By: Jordan Darling, Editor-in-Chief

A kibbutz on the Golan Heights in Israel/Jordan Darling

I sat with my knees pulled up under my chin and looked up at the young woman in front of me, tall and willowy, her long patterned skirt fluttered around her ankles in the afternoon breeze. 

She had her back to Andartat Halalei Pe’ulot HaEiva, a memorial for victims of terrorism on Mount Herzel in Israel. The wall stretches across a stone courtyard embedded with 60 plaques engraved with the names of those who died through acts of terrorism dating back to 1851.

The girl, Alma Vaknin, crossed her arms over her chest and in a tight voice told the group of 50 people staring at her about the terrorist attack on her village in the West Bank. 

Vaknin was a child in the 1990s when one Saturday morning a group of men cut a hole in the fence that surrounded her village and stabbed a series of people including a little boy she called a friend. The attackers identified with the Palestinian cause, their anger over a government dispute sparked the death of a little boy not old enough to understand. 

A government’s war was brought to the doorsteps of people who just want to live. 

I spent 10 days in Israel this summer on a trip designed to help me forge a deeper connection with my culture and meaningful ties with the Jewish homeland. I sat through discussion after discussion about what it means to be Jewish and why it is so important to have a Jewish homeland after centuries of persecution. 

Beyond my own spiritual experiences, I was brought face to face with the Israeli/Palestinian conflict. I gained insight from those who live and breath the conflict each day. A conflict one CSUDH professor says centers on two dates

“The way you look at the Middle East conflict is how you stand on those two dates,”  said Dr. Homaud Salhi, associate dean of international education and senior international officer at CSUDH. “Which date do you see as important?  Is it 1917 that defines history or is it 1948 that defines another history?” 

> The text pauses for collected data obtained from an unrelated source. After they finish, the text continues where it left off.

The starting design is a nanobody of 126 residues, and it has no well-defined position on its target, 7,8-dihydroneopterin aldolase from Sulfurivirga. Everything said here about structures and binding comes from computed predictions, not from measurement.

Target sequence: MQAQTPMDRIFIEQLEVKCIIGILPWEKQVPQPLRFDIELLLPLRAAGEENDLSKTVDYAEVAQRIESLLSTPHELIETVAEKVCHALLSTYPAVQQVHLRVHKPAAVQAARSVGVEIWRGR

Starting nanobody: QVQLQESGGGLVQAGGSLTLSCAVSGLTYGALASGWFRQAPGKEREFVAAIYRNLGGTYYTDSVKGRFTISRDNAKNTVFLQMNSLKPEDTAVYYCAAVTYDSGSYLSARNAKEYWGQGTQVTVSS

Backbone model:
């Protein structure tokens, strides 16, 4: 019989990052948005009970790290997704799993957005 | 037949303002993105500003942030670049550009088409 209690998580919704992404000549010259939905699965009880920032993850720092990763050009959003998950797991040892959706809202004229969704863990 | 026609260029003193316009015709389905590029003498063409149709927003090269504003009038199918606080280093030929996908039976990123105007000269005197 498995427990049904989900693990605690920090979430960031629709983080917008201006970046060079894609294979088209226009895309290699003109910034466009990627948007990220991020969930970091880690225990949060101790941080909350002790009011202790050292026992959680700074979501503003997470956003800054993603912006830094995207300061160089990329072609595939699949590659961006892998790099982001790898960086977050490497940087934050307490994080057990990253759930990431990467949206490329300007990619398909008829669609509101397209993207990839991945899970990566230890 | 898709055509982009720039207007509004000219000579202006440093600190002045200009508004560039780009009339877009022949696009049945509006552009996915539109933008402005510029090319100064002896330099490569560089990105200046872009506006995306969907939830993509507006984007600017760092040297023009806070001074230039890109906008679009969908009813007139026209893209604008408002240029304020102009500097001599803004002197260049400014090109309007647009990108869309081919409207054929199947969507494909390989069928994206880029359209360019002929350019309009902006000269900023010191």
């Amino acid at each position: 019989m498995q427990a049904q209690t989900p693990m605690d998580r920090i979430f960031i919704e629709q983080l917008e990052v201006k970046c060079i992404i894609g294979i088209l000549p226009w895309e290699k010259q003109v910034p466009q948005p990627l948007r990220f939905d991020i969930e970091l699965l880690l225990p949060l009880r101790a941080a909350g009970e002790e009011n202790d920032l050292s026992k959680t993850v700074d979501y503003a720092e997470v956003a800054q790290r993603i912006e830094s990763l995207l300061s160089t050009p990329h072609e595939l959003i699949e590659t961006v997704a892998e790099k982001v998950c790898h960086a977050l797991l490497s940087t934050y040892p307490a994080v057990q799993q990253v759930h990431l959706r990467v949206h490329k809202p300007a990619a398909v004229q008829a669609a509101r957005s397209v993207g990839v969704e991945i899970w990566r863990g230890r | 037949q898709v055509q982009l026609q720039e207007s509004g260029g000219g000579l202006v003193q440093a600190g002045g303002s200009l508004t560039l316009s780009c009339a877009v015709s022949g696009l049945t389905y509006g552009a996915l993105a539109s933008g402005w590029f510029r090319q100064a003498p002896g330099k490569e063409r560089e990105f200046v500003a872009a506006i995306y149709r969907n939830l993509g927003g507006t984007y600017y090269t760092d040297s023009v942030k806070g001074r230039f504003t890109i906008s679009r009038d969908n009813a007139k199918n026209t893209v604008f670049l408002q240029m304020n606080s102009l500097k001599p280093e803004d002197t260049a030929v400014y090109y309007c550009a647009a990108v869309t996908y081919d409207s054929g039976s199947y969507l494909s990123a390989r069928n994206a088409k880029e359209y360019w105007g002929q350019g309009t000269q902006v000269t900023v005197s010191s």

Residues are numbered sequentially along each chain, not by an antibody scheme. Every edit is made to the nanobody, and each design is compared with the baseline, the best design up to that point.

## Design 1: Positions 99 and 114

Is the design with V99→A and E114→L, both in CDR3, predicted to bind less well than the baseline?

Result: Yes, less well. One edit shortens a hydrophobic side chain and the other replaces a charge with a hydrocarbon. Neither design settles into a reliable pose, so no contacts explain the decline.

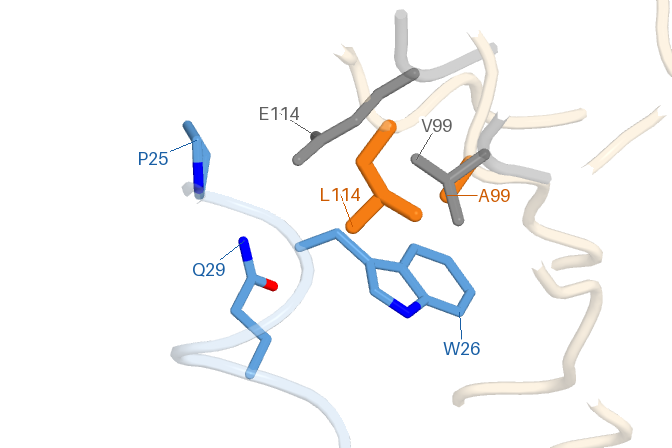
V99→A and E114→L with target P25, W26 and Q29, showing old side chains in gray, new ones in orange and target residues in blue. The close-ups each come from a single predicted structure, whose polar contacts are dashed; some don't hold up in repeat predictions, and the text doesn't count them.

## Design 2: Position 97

Two dates, one conflict lasting generations. In 1917, the British issued the Balfour Declaration which declared their intent to create a Jewish homeland on the stretch of land that was known as Palestine on the terms that nothing would infringe on the rights of non-Jewish people in the area. 

The declaration was added to the British mandate over Palestine and approved by the League of Nations in 1922. 

On May 14, 1948,  Israel gained control of the partition of land granted to them by the U.N., at midnight the British pulled out of the Middle East. A war immediately broke out between Israel, Egypt, Jordan, and Syria.

 Through the rest of the century, three wars would break out between Israel and the countries that share its borders. Each war ended with tragedy or victory depending on where you stood on the conflict. May 14,1948 was either your best day or your worst day.

Vaknin experienced another act of violence at a tender age when her parents and younger sister were attacked while driving to another village. Men hiding on the side of the road ambushed their vehicle shooting wildly and shattering the windows with bullets aimed for death. She described how her feelings that day inform her as an adult.

 “You’re scared, you take it as hate but then you grow up and think about why? You can’t hate all people, try to understand the motives. Each person takes their own way.” 

The Israeli/Palestine conflict has created a line in the sand. Generation after generation we take a side and cross the line and stand next to our convictions, unmoveable. We grasp at reasons, claiming history and religious rights,  but we forget that at the end of the day a person is just a person. 

Several times during the trip, Vaknin told me, “At the end of the day, mothers  just want to raise their kids, and people just want to live.”

Those words still ring in my ears, a constant reminder that an average person just doing their best in a situation can be horribly affected when a government’s conflict is brought to their doorstep.